Na Colômbia, de acordo com dados da Medicina Legal até agora este ano, a violência contra as mulheres aumentou em 47%; Entre janeiro e maio, 16.473 mulheres foram vítimas de violência doméstica, ao mesmo tempo que foram realizados 7.544 exames médicos legais por supostas ofensas sexuais, das quais 6.479 eram menores.

E em Antioquia as coisas não são muito animadoras, porque é o segundo departamento do país com mais feminicídios.
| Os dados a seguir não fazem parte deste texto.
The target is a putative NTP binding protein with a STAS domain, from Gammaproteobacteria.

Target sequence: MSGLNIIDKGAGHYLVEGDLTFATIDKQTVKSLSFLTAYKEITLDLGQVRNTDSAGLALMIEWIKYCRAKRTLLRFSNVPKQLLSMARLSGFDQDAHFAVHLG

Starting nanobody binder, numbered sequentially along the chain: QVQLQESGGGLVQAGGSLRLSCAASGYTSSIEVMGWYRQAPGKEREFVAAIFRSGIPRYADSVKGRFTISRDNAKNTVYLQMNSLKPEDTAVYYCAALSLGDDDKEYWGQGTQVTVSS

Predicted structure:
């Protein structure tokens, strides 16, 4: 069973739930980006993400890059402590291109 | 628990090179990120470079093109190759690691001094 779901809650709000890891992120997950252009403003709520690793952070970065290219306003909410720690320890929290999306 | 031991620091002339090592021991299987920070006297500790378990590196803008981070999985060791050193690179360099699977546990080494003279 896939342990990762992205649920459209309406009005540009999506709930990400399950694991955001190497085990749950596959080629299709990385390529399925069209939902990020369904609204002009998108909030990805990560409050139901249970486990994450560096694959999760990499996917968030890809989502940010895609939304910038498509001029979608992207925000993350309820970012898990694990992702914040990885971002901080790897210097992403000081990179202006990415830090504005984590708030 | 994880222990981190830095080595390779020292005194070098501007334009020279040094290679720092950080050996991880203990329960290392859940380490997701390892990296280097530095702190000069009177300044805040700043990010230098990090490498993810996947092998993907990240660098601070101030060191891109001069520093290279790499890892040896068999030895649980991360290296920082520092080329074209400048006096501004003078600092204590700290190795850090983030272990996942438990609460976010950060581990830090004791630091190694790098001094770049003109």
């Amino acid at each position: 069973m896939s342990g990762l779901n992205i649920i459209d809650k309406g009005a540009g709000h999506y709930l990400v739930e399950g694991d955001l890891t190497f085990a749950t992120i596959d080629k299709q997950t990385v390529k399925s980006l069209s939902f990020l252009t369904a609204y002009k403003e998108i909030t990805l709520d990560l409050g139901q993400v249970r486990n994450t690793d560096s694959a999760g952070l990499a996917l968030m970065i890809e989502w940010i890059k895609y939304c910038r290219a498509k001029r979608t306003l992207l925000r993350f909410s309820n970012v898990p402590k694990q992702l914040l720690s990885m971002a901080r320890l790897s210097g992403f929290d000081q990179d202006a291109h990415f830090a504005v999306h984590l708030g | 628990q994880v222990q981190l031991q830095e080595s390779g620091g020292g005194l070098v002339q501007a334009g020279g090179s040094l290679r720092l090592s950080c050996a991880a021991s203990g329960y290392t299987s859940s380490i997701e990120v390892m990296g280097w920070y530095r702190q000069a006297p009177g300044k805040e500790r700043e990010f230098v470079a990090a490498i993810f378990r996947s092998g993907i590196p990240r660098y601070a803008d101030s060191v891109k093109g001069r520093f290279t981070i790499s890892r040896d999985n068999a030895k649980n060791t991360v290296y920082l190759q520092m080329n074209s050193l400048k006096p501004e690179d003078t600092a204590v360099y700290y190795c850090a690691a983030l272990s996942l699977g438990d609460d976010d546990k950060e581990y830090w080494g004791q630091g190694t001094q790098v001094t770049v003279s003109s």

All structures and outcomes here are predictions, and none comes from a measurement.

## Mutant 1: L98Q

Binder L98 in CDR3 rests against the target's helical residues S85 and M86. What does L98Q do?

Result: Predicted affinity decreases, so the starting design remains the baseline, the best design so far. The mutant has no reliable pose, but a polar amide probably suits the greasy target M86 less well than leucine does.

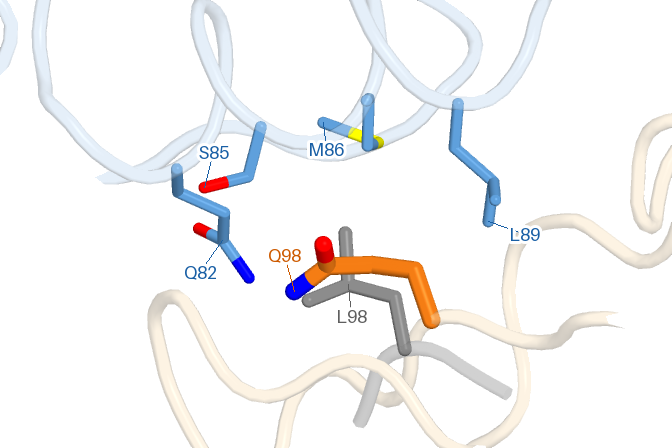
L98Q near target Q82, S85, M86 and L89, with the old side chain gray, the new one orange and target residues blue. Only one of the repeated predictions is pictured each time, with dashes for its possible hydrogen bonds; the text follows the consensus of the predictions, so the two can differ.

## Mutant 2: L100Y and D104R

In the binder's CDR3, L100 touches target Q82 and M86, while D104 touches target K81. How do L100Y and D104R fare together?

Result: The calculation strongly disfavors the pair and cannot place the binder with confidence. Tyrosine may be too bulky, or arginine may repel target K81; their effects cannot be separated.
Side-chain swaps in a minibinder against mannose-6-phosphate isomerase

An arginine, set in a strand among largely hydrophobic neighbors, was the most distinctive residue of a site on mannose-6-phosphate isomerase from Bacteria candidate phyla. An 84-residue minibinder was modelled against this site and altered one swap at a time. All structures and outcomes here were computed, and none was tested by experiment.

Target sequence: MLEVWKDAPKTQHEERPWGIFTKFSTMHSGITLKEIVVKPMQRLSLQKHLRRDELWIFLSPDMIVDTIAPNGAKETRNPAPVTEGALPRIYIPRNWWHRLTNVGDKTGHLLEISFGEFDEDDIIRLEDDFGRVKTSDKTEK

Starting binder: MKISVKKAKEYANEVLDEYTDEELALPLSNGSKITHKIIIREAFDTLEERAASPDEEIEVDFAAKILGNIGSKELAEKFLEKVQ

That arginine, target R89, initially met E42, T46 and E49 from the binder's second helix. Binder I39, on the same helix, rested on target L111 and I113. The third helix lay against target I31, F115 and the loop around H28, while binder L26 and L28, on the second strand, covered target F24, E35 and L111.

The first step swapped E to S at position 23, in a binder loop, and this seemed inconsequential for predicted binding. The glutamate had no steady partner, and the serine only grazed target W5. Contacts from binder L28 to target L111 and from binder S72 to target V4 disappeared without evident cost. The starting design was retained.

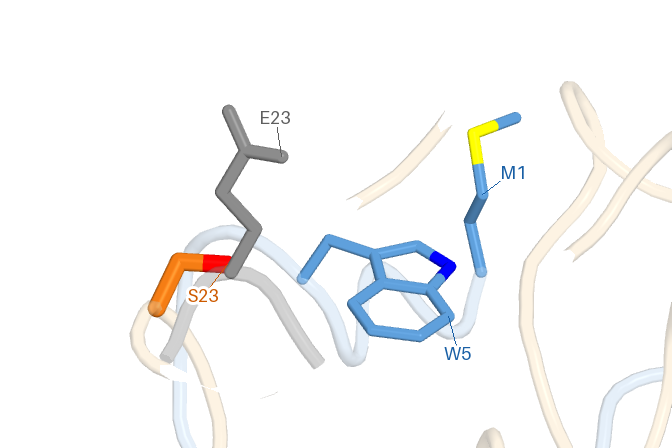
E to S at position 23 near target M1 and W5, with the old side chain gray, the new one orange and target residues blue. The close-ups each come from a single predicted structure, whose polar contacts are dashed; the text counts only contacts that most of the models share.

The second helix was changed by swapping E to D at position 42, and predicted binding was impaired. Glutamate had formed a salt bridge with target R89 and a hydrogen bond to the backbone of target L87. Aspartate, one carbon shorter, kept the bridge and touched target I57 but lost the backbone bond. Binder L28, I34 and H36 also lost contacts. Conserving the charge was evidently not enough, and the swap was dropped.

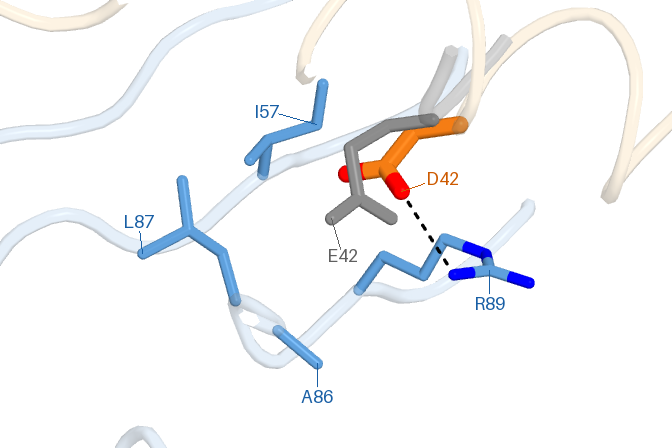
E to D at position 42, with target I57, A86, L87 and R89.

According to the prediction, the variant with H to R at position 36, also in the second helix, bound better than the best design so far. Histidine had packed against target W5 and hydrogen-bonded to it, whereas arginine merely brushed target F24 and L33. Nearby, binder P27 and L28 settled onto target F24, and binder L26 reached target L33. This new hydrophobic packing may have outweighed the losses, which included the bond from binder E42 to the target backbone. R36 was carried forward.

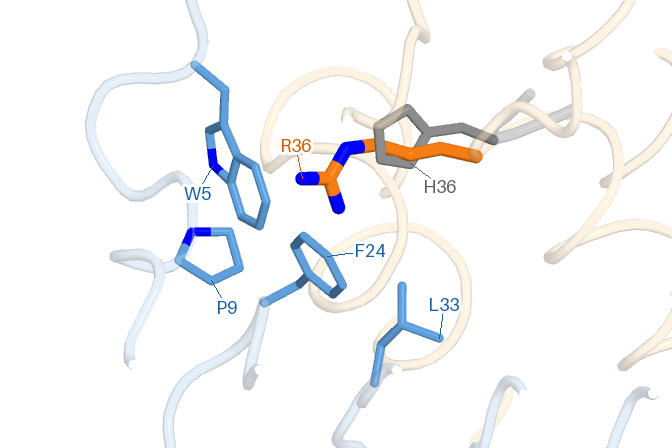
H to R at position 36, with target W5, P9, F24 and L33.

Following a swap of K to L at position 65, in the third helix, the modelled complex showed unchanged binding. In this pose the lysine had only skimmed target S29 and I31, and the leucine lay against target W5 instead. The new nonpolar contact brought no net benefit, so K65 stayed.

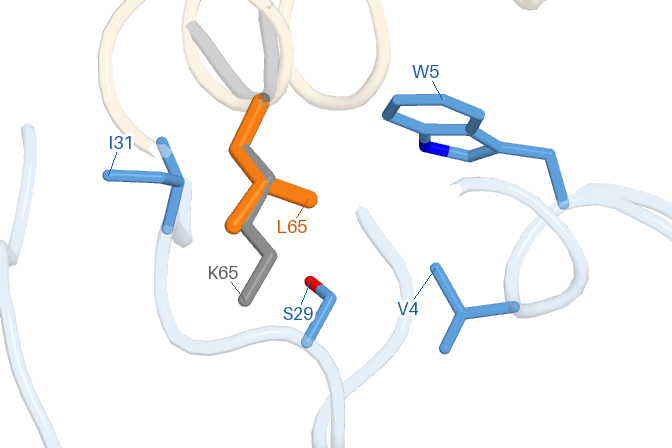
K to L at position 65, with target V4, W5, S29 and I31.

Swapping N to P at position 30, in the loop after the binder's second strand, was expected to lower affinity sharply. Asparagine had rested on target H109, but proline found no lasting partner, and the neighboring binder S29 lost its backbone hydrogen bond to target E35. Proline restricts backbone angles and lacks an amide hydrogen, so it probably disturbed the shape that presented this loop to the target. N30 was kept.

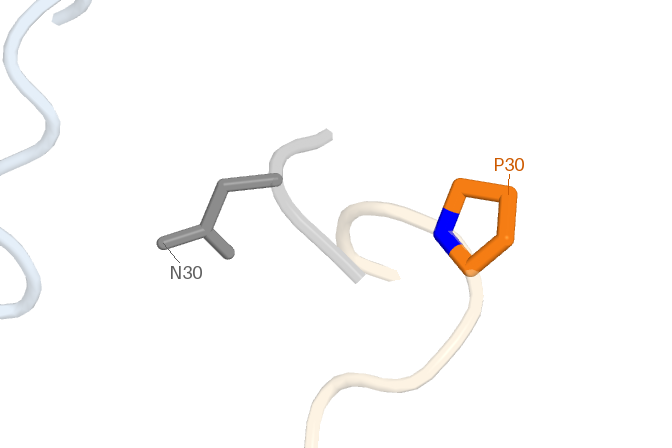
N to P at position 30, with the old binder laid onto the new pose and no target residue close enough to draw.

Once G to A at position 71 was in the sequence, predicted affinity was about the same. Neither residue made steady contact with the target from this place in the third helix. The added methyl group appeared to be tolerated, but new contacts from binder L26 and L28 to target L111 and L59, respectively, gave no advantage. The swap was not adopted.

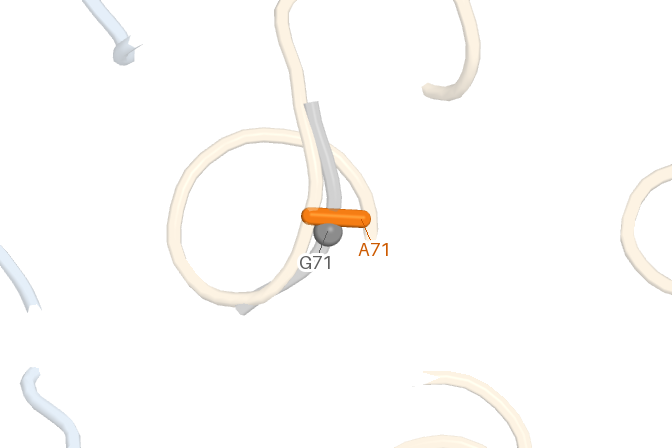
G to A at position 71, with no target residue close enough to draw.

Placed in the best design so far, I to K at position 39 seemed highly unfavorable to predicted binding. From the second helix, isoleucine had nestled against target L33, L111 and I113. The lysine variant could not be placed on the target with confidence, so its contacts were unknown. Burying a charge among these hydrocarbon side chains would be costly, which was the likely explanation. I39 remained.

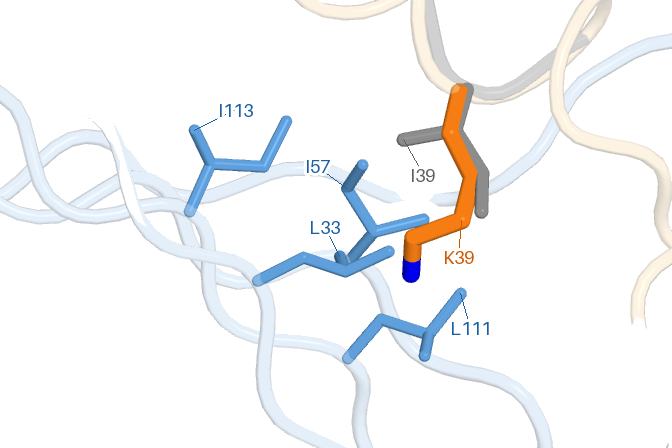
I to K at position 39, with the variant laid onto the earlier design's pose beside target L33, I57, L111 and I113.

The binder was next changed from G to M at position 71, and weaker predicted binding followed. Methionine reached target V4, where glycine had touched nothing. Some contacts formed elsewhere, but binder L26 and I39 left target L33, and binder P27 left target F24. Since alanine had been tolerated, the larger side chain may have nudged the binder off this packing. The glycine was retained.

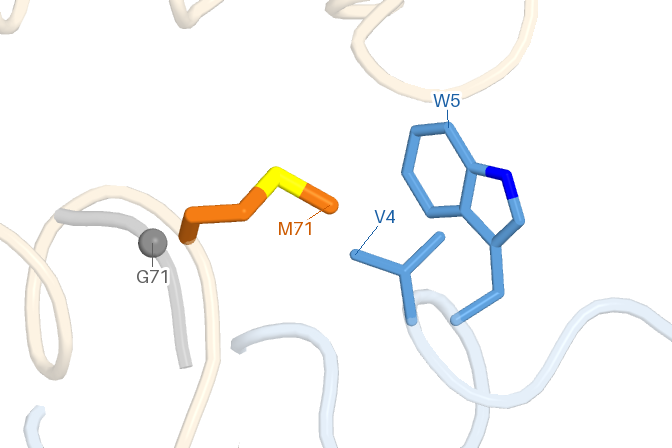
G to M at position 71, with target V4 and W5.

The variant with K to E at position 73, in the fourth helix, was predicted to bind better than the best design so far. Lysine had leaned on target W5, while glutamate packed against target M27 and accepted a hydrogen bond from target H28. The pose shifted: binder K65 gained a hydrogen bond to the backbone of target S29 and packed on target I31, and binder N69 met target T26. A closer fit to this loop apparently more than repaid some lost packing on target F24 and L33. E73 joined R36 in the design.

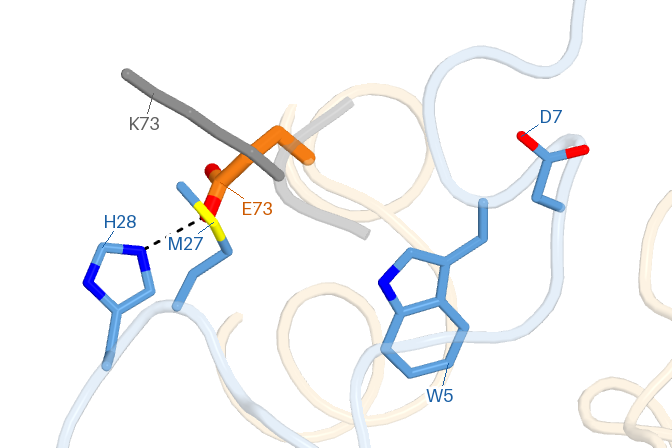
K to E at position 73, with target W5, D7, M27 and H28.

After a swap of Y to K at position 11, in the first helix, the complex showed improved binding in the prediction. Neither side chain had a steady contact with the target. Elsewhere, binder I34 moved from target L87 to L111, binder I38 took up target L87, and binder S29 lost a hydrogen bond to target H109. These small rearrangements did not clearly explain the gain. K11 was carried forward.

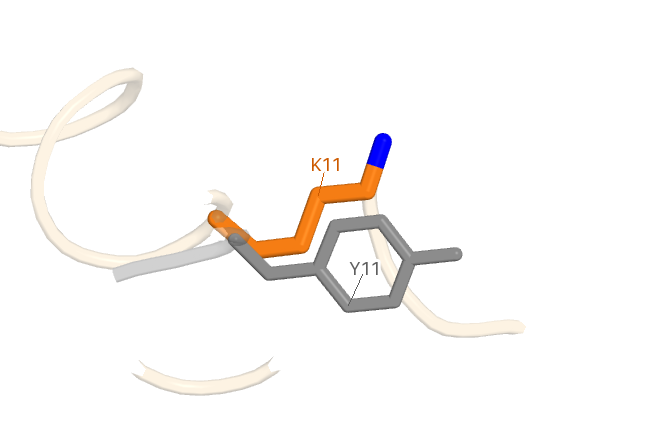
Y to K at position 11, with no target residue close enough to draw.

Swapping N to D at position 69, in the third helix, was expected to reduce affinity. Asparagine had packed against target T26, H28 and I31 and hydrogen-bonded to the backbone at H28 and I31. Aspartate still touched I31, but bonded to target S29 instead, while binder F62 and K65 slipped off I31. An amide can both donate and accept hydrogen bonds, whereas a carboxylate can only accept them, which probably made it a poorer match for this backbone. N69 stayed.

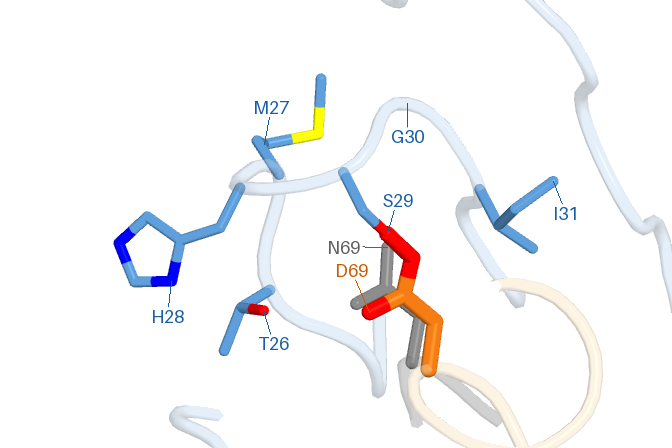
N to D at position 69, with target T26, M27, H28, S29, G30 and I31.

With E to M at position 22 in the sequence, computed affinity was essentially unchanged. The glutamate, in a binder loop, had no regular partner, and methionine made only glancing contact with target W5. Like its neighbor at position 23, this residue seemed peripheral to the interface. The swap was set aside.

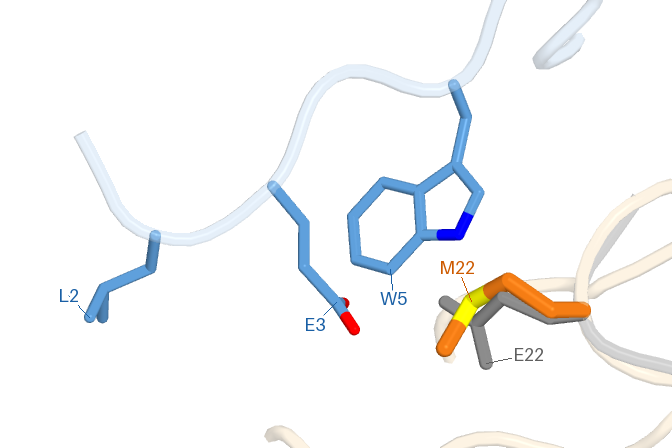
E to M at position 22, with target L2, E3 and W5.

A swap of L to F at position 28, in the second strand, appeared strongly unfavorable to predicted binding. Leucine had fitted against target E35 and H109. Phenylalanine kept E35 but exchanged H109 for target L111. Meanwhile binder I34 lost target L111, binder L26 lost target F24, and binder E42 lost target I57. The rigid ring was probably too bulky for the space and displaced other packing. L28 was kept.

Em Medellín, entre janeiro e junho de 2020 – durante o confinamento – foram solicitadas 4.497 medidas de proteção contra a violência doméstica, 74% das vítimas são mulheres; Segundo o secretário de Segurança, nesses mesmos meses foram registrados 503 casos de violência sexual, dos quais 417 vítimas são mulheres; A 123 Woman Line recebeu 8.220 ligações e os incidentes registrados aumentaram mais de 200% em relação a 2019; Segundo o Observatório de Feminicídio da Colômbia, da Rede Feminista Antimilitarista, somente em Medellín ocorreram 16 feminicídios (14 em pandemia) e 4 transfeminicídios. 

Este artigo mostra apenas um pouco da situação a que estão expostas as famílias de baixa renda da cidade, cabe estabelecer que em Medellín a situação das famílias ainda é desanimadora, pois continuam em situação de risco enquanto as administrações agem como se já tivessem o vírus teria acontecido.

Foto: Yurany Alzate

*Acompanhe o trabalho do portal Morada Notícias, de Colômbia.